D.V. Rogers (born 1968) is a New Zealand installation-based performance artist-engineer, best known for the machine earthwork Parkfield Interventional EQ Fieldwork (PIEQF) which took place in Parkfield, California in 2008.

Rogers works between the fields of geophysiology, cultural theory, conceptual art, resilience, performance, architecture, engineering and social commentary. He graduated from the College of fine arts (UNSW) in 1995 with a Bachelor of Fine Arts (BFA) in Media Arts. Rogers completed a Masters of Fine Arts by Research (MFA) based on the PIEQF seismic earthwork at the same institution during 2010.

==Life and work==
Rogers was a member of the Sydney-based performance action collective Post Arrivalists (1991–95). He collaborated with machine artist-engineers Triclops International between 1996 and 2000. He began re-engineering an earthquake shake table which was presented as Seismonitor.
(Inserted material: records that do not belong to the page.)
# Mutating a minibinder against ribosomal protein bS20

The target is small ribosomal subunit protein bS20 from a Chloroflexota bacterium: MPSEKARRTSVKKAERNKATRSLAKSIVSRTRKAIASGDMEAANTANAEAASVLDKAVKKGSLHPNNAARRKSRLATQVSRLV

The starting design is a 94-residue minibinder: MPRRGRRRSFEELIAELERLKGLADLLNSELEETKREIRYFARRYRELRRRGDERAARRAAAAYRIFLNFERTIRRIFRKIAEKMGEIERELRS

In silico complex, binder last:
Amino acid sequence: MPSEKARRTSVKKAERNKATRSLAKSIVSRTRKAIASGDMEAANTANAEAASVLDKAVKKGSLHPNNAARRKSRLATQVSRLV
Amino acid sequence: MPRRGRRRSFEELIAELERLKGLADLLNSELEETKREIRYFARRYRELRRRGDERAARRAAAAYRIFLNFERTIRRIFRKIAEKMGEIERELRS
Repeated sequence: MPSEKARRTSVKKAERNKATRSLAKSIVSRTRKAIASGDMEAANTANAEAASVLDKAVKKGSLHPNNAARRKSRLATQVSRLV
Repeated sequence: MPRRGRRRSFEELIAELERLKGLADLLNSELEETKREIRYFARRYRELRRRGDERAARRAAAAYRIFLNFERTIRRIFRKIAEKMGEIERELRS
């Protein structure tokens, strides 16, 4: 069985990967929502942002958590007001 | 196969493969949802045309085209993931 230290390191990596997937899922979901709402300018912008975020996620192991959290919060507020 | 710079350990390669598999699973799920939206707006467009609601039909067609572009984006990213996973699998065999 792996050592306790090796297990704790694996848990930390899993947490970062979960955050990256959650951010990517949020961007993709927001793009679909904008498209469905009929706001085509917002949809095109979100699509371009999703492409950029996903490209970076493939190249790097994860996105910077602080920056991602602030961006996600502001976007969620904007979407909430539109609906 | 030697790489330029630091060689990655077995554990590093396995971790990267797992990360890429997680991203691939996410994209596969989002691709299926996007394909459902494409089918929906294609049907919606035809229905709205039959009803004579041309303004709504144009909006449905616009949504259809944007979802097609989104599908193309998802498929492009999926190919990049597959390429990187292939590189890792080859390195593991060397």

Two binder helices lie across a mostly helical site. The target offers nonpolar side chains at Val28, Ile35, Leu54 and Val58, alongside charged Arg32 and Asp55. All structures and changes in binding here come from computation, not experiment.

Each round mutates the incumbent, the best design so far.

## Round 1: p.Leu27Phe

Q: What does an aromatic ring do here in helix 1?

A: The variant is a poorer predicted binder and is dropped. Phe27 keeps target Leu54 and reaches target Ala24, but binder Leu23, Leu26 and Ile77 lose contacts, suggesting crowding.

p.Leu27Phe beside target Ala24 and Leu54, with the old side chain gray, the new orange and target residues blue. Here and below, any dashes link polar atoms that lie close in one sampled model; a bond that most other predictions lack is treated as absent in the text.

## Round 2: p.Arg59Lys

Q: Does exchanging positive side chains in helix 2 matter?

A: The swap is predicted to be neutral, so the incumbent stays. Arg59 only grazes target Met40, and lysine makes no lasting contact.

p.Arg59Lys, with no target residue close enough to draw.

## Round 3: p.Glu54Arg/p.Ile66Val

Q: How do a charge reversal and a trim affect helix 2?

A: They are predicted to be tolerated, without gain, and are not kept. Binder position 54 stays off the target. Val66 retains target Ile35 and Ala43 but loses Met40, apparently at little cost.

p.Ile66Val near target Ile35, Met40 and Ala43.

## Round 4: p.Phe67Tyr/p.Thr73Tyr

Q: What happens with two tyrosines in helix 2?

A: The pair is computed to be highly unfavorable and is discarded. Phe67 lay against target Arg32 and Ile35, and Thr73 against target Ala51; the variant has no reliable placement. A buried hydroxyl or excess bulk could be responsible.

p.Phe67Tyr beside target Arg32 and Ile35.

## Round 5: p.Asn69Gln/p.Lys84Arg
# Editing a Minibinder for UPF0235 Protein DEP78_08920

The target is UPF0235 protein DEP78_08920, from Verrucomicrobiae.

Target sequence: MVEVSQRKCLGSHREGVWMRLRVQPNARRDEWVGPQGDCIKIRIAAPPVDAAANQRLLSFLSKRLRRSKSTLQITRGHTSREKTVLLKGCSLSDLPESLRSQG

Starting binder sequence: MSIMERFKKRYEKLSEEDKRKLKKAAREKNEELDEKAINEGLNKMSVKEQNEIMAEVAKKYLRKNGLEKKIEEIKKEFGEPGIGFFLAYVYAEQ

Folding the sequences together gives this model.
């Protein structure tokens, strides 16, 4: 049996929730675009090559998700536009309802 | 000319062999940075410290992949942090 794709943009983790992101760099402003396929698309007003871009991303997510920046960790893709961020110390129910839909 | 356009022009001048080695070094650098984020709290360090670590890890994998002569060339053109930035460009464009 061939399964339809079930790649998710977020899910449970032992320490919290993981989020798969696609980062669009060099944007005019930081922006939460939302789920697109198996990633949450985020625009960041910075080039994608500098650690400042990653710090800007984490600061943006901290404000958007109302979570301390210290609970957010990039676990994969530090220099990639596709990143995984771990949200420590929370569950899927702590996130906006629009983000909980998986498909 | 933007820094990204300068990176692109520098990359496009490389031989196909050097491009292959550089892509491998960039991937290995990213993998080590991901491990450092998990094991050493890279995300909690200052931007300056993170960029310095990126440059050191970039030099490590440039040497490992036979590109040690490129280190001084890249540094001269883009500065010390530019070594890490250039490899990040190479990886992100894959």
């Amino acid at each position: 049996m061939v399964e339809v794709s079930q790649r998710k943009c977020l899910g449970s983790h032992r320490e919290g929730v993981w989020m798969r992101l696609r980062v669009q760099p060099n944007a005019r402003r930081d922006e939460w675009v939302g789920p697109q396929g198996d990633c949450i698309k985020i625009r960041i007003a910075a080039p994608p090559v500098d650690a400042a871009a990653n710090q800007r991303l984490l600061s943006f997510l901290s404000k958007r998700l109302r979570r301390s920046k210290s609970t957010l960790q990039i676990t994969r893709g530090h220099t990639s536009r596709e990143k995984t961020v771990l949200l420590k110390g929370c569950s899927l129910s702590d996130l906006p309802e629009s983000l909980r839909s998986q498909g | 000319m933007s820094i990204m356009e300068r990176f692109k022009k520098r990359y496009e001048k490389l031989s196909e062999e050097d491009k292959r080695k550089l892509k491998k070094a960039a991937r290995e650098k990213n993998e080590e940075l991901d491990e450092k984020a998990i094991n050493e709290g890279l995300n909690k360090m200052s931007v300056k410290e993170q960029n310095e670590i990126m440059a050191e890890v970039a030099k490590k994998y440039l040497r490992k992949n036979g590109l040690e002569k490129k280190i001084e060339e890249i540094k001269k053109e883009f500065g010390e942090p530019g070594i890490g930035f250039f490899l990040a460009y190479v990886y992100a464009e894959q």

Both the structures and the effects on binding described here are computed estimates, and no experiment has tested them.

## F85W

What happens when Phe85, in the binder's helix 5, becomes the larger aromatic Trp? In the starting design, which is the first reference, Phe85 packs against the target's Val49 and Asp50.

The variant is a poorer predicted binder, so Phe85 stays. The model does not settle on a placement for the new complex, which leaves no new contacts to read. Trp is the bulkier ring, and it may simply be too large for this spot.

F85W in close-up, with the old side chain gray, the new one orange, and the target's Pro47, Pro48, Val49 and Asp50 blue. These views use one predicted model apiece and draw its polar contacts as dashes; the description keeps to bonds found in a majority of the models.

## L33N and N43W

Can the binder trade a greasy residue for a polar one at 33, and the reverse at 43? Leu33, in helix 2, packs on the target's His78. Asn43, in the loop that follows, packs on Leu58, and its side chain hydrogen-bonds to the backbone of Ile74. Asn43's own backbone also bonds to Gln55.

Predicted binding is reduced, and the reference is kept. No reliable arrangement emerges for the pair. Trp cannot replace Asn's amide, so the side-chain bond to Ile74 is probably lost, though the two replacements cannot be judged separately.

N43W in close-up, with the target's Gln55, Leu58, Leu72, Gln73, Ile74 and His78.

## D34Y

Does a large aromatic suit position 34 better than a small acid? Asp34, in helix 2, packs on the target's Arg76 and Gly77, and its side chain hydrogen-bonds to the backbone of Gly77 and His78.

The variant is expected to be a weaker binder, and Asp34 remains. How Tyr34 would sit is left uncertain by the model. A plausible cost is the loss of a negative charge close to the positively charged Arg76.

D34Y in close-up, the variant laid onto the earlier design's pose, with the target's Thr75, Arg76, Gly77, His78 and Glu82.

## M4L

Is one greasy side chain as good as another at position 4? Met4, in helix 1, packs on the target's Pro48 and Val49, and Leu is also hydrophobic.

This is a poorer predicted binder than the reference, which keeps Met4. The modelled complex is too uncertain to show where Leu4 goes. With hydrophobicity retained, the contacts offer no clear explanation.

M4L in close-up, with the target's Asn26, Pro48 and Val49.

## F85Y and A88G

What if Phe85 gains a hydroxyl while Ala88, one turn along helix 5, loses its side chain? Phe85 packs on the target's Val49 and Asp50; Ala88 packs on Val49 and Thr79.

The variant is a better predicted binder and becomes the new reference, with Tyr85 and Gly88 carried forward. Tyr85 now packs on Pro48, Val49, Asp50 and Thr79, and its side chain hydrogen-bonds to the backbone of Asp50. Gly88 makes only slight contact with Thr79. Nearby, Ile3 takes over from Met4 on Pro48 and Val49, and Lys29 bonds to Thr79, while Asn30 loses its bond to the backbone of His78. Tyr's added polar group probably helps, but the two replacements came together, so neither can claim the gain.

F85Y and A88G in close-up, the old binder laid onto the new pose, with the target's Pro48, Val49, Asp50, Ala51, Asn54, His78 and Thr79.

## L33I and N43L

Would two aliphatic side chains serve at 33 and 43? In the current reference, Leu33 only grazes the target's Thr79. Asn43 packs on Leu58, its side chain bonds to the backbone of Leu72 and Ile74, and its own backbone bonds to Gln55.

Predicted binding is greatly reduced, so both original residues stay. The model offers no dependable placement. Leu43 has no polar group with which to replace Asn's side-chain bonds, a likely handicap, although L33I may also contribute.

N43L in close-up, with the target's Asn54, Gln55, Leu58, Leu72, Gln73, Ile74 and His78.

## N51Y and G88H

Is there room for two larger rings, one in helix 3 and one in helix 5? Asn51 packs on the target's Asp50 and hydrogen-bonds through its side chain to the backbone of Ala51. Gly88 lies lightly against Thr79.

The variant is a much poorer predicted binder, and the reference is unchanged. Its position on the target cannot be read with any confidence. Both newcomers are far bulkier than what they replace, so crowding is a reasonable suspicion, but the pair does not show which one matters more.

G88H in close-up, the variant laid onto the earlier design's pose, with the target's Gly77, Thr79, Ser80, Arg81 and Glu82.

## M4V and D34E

During 2007-08 he was artist in residence at the US Geological Survey in Menlo Park, California. In 2010, he unsuccessfully attempted to present LAMoves in Pershing Square, Los Angeles. He performed DISASTR Hotel at the University of Sydney in April 2011. "Rogers was concerned with enacting “a symbolic field test,” demonstrating how DIY structures already exist as transitional responses suitable for disaster zones."

In 2012, he was artist in residence at the Allosphere Research Facility at UC Santa Barbara, working on the Inner Earth Interpreter, an immersive auditory visualised seismic data display engine for AlloSystem. In 2013, while studying the Mercalli intensity scale, Rogers designed Moment Magnitude Scale Color Schema, used in the development of Earth Light Seat, in Newtown, New South Wales, Australia.

He collaborated with Materials & Applications, (based in Silver Lake, Los Angeles) on the 2014-15 presentation of DOMUS house, an experimental anti-seismic architecture incorporating spatialized seismic sound and light, “a contemplative space that will help people be more responsive to the larger biological and seismological environment.”